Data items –
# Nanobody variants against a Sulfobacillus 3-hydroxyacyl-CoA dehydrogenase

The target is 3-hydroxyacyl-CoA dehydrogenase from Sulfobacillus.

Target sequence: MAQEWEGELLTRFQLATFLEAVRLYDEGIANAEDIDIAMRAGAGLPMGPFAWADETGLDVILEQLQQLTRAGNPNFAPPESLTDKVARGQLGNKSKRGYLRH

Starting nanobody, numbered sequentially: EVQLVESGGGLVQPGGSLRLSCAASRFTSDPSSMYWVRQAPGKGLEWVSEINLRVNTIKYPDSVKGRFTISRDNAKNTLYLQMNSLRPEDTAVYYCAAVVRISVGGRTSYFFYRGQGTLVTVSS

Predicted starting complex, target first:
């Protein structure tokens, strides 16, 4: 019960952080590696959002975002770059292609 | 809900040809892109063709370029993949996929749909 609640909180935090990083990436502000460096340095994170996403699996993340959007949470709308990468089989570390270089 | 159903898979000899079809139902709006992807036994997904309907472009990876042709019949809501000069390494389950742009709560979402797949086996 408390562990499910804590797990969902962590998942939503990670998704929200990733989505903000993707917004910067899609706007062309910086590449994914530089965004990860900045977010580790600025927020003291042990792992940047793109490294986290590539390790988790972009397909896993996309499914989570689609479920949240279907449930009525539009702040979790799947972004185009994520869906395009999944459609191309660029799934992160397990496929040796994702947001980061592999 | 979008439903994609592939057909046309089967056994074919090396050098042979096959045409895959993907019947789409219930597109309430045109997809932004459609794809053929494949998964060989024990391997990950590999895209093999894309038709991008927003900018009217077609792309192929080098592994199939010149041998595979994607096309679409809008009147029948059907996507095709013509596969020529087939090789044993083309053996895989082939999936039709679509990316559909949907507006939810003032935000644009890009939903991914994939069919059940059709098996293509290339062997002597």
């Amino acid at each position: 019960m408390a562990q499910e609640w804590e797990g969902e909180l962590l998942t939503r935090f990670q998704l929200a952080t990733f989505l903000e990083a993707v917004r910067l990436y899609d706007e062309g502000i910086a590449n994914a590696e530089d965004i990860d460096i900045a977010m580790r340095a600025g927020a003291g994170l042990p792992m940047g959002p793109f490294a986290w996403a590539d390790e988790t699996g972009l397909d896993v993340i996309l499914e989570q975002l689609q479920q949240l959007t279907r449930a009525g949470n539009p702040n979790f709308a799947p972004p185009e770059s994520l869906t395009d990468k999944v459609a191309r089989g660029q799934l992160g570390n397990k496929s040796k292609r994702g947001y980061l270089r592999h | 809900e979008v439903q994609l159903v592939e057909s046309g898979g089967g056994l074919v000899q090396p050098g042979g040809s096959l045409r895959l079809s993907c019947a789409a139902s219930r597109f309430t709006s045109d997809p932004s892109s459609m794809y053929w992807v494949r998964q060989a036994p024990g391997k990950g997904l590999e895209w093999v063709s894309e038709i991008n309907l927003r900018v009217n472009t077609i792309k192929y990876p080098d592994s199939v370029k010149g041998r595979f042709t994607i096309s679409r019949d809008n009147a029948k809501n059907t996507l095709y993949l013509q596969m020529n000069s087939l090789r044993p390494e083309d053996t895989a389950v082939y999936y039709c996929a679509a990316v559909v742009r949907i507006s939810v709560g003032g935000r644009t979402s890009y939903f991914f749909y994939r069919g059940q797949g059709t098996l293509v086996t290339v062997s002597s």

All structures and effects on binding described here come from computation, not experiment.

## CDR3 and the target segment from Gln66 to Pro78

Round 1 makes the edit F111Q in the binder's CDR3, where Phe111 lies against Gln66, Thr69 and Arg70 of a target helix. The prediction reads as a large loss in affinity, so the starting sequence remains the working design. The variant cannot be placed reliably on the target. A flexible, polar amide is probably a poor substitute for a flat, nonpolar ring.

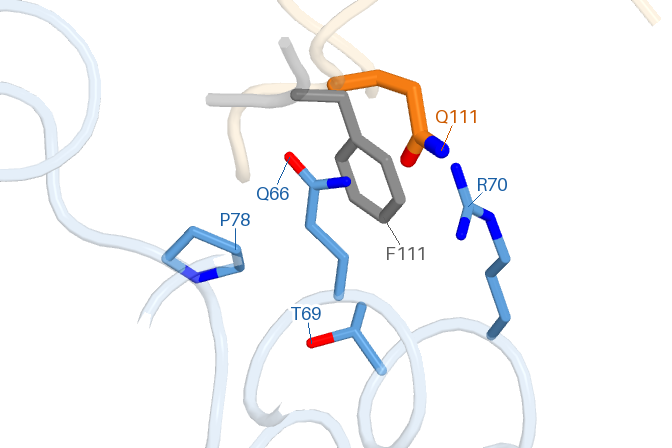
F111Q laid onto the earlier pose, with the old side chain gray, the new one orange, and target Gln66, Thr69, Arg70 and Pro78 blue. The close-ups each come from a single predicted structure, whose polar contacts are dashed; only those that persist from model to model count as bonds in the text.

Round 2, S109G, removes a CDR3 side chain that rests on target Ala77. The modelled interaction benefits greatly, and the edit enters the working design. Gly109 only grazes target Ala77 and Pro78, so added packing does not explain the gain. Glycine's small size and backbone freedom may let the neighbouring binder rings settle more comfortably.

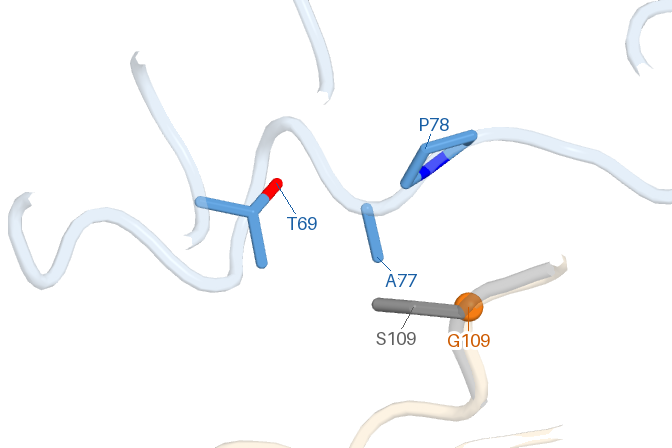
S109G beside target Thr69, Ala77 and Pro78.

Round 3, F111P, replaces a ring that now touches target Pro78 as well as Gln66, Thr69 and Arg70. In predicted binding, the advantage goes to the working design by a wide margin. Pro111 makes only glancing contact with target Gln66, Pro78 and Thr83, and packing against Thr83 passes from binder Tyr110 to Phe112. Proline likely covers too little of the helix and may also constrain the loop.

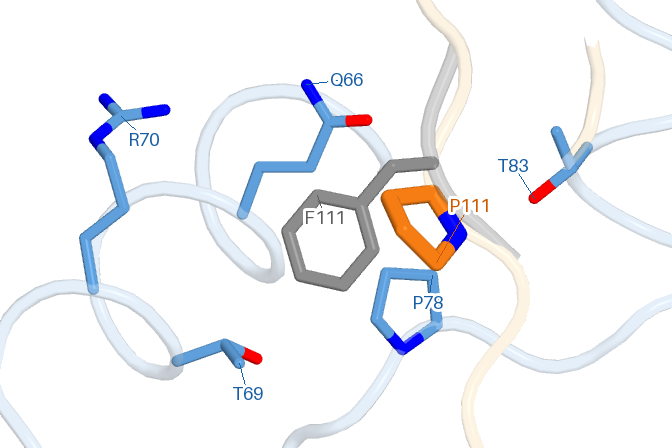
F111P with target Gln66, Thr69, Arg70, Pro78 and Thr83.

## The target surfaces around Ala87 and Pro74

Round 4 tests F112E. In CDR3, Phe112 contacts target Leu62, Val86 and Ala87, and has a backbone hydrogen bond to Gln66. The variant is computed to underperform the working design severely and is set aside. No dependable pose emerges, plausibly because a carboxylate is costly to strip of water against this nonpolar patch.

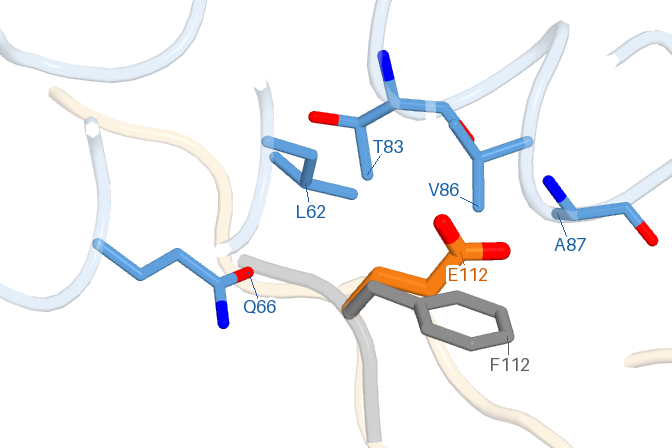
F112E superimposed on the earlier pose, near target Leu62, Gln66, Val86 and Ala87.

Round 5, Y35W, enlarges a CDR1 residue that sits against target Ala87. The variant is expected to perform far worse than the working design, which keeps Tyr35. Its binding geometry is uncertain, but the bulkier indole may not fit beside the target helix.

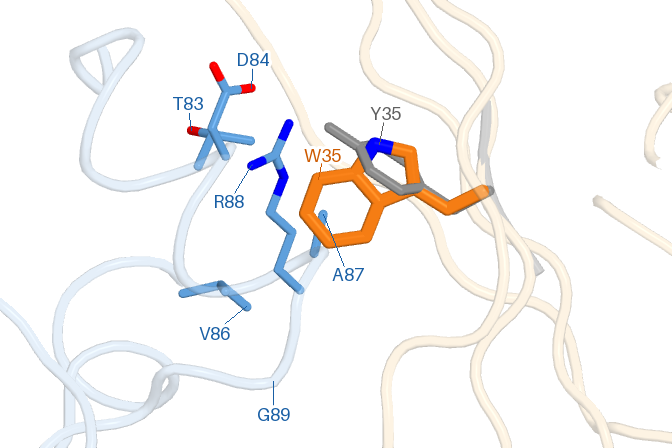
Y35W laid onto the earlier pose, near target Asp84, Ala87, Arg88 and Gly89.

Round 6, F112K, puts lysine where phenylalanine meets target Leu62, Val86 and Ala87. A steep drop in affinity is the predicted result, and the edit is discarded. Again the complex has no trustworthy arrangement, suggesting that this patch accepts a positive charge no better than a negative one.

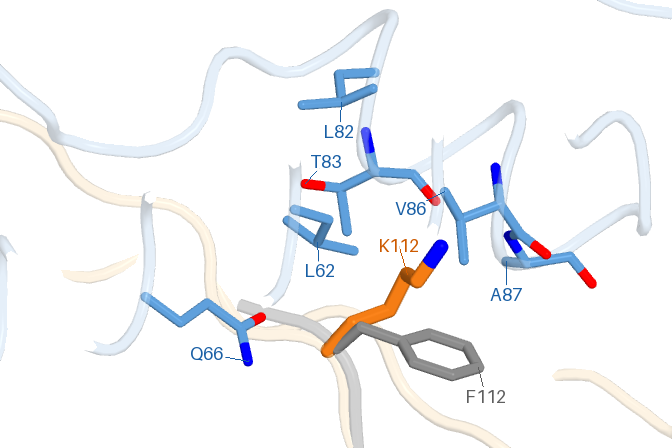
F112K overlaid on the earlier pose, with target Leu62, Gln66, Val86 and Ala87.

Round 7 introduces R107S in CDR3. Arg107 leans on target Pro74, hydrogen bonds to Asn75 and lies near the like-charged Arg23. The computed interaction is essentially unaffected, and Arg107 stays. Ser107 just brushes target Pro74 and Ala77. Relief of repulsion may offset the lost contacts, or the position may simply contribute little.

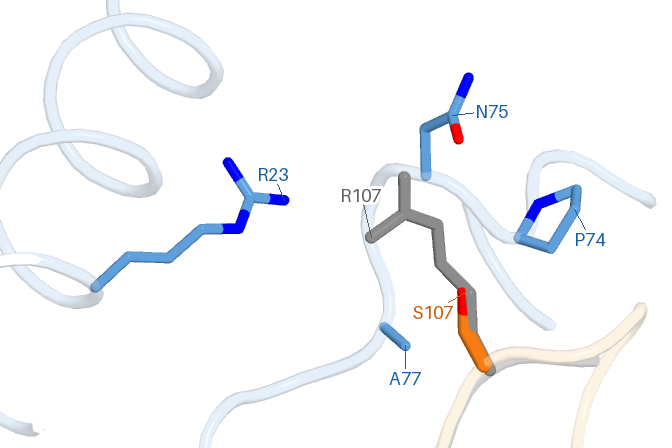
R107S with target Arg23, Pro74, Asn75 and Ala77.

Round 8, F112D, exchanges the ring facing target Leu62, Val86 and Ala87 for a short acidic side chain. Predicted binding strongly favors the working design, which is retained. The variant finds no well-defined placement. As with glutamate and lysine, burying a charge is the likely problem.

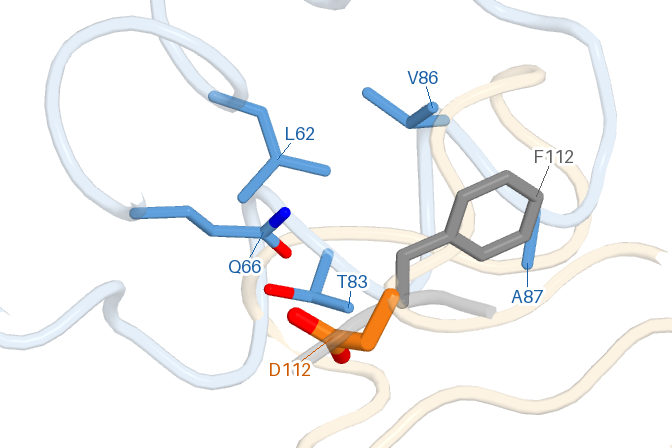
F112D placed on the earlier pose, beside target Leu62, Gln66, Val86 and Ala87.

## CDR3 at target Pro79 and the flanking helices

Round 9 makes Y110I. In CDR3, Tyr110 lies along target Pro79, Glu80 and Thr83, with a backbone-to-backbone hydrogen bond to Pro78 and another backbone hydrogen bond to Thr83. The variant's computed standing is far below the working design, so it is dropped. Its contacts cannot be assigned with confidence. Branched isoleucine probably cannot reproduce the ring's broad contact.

TASK DESCRIPTION – Keep only those lines of the records that hold "near", and return them.

OUTPUT OF THE EXERCISE –
F112E superimposed on the earlier pose, near target Leu62, Gln66, Val86 and Ala87.
Y35W laid onto the earlier pose, near target Asp84, Ala87, Arg88 and Gly89.
Round 7 introduces R107S in CDR3. Arg107 leans on target Pro74, hydrogen bonds to Asn75 and lies near the like-charged Arg23. The computed interaction is essentially unaffected, and Arg107 stays. Ser107 just brushes target Pro74 and Ala77. Relief of repulsion may offset the lost contacts, or the position may simply contribute little.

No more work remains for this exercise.